◆ **Task prompt**: Which lines in the records below contain the word "incumbent"? Copy each of them.

=== Extracted records ===

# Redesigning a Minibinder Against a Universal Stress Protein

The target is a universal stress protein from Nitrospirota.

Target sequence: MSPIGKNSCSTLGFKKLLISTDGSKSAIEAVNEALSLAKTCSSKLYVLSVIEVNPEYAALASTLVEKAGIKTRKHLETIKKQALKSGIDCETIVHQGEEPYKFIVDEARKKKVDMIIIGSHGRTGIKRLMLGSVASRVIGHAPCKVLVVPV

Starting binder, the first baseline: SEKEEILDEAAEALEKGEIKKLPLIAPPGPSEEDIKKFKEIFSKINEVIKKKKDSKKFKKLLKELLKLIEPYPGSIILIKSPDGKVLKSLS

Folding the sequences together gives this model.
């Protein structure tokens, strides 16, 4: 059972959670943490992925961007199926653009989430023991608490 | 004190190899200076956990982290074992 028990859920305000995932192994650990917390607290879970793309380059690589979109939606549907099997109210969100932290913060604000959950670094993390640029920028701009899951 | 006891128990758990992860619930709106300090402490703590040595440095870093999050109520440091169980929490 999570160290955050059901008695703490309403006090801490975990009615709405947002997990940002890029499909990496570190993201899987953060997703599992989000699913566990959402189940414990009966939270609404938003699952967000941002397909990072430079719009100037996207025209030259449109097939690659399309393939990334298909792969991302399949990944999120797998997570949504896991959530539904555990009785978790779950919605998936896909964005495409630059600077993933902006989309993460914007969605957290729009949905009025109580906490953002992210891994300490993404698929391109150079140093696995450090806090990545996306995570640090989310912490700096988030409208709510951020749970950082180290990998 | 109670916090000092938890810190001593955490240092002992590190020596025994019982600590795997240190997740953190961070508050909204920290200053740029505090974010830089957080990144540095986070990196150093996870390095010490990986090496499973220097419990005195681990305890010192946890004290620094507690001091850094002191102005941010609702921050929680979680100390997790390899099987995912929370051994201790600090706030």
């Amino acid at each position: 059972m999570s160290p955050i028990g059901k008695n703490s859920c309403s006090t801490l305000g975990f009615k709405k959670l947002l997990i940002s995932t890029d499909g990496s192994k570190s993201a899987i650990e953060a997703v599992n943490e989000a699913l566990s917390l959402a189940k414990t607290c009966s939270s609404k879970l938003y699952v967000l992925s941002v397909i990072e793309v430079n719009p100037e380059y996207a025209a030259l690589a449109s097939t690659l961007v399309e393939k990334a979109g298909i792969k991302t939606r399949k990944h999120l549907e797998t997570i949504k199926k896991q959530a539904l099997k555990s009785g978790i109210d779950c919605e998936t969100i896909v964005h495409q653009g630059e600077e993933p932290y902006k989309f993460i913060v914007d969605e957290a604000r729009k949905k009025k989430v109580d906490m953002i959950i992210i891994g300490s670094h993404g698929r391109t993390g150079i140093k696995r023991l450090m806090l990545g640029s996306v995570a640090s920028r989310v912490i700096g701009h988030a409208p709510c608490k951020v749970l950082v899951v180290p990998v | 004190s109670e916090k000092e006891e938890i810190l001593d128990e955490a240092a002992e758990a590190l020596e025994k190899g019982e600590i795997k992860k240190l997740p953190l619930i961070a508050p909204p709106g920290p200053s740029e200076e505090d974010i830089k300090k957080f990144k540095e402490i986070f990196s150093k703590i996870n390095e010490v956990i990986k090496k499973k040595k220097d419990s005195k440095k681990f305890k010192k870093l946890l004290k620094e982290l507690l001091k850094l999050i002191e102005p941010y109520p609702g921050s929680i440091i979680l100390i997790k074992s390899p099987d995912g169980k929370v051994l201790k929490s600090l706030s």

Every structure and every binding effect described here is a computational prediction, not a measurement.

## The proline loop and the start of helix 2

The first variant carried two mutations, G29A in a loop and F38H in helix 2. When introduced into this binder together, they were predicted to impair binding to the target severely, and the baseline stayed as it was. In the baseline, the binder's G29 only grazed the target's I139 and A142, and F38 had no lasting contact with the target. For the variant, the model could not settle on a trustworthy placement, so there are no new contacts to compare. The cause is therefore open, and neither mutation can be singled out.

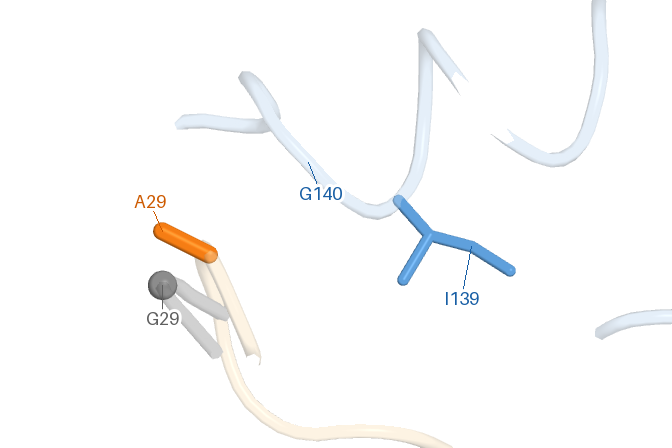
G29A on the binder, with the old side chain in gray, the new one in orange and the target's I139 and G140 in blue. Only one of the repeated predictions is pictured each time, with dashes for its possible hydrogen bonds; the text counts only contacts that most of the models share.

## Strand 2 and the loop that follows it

===
=== Extracted records ===

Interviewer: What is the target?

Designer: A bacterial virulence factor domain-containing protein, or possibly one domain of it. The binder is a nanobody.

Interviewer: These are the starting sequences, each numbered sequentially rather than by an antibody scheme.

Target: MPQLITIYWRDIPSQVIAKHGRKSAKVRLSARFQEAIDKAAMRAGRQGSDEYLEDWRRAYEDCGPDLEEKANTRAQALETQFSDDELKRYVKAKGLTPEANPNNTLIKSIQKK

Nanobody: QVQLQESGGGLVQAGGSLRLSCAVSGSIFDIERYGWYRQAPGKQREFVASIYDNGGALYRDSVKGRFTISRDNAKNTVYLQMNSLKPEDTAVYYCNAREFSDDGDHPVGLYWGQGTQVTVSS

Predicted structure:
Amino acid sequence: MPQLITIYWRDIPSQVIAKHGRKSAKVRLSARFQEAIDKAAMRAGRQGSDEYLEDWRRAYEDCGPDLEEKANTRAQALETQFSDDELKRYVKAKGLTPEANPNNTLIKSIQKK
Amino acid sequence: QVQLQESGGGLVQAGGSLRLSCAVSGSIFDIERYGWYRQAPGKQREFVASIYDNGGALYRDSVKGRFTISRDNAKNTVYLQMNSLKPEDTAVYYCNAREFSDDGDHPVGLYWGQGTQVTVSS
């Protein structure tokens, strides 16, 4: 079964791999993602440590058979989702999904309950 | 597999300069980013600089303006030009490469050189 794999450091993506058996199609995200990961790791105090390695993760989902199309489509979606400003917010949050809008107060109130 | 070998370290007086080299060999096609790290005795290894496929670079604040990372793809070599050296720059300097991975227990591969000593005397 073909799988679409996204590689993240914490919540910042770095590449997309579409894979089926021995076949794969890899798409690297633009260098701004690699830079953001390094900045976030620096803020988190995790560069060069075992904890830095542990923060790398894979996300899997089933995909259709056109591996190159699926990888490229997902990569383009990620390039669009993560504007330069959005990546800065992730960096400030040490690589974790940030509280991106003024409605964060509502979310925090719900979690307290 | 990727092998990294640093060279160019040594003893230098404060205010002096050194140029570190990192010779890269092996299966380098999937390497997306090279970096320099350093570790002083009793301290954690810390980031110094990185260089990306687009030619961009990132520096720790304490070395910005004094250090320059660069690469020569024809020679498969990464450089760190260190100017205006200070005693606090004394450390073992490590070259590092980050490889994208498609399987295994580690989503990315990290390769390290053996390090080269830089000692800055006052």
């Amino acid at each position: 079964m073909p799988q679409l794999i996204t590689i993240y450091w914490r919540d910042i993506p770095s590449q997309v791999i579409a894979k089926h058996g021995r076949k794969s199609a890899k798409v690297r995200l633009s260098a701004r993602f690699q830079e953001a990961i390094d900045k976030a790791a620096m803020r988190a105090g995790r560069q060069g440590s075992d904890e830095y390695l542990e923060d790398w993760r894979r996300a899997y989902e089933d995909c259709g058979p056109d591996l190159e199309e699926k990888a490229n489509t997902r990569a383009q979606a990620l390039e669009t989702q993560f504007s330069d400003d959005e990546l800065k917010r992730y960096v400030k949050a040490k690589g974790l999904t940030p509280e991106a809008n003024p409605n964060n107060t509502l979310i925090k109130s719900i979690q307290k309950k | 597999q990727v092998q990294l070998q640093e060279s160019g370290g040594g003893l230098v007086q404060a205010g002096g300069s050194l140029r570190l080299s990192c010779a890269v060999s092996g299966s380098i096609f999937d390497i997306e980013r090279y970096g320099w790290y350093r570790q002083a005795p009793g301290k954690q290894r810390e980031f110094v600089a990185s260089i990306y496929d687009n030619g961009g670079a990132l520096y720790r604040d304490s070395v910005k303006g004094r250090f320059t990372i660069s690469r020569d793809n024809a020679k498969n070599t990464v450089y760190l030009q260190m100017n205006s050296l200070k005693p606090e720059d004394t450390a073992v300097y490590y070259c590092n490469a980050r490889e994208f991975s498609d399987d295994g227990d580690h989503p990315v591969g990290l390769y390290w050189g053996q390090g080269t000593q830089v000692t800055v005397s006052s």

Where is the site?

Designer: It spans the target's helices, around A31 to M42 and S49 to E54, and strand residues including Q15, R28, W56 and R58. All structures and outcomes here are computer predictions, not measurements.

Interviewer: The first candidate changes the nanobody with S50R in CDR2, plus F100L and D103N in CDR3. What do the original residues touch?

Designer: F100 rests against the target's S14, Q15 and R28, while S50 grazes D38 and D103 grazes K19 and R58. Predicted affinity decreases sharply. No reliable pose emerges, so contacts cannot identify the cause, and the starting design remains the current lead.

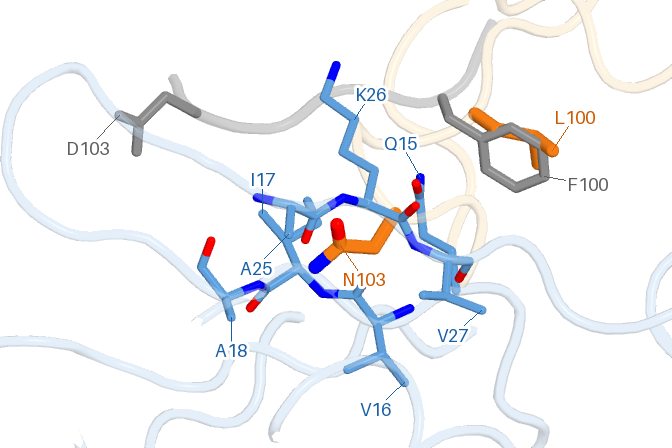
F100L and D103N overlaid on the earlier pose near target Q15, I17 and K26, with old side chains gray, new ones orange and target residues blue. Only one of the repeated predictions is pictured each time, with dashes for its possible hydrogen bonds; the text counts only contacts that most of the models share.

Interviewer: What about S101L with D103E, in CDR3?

===
=== Extracted records ===

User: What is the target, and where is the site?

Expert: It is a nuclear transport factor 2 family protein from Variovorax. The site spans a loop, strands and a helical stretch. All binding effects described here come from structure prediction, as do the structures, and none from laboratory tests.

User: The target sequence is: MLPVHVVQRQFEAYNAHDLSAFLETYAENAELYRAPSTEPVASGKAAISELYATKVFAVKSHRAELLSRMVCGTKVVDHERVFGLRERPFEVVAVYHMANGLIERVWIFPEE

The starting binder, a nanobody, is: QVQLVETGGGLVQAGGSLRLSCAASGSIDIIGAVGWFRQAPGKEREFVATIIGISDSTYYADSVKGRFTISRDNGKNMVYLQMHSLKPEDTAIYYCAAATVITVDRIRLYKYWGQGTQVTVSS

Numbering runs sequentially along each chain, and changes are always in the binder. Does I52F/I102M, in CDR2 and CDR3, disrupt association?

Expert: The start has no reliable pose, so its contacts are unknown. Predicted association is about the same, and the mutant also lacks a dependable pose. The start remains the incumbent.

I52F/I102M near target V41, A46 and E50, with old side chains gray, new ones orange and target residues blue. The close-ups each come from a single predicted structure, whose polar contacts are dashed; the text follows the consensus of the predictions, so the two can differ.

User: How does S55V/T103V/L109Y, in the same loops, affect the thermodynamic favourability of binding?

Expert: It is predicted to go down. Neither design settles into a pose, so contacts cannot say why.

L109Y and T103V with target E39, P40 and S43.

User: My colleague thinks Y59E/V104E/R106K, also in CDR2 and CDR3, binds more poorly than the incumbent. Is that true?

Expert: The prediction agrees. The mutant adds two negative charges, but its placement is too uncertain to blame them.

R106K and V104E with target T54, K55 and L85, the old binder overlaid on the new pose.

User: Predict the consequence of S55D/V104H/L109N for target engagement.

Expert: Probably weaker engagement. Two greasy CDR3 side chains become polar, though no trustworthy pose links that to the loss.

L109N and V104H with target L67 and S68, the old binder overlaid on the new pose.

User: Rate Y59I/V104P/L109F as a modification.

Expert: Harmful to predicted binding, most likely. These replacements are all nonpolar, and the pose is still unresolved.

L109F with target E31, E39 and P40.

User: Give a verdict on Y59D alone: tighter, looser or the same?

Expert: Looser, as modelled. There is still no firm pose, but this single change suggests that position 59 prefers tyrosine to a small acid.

===

◆ **Result**:
Expert: The start has no reliable pose, so its contacts are unknown. Predicted association is about the same, and the mutant also lacks a dependable pose. The start remains the incumbent.
User: My colleague thinks Y59E/V104E/R106K, also in CDR2 and CDR3, binds more poorly than the incumbent. Is that true?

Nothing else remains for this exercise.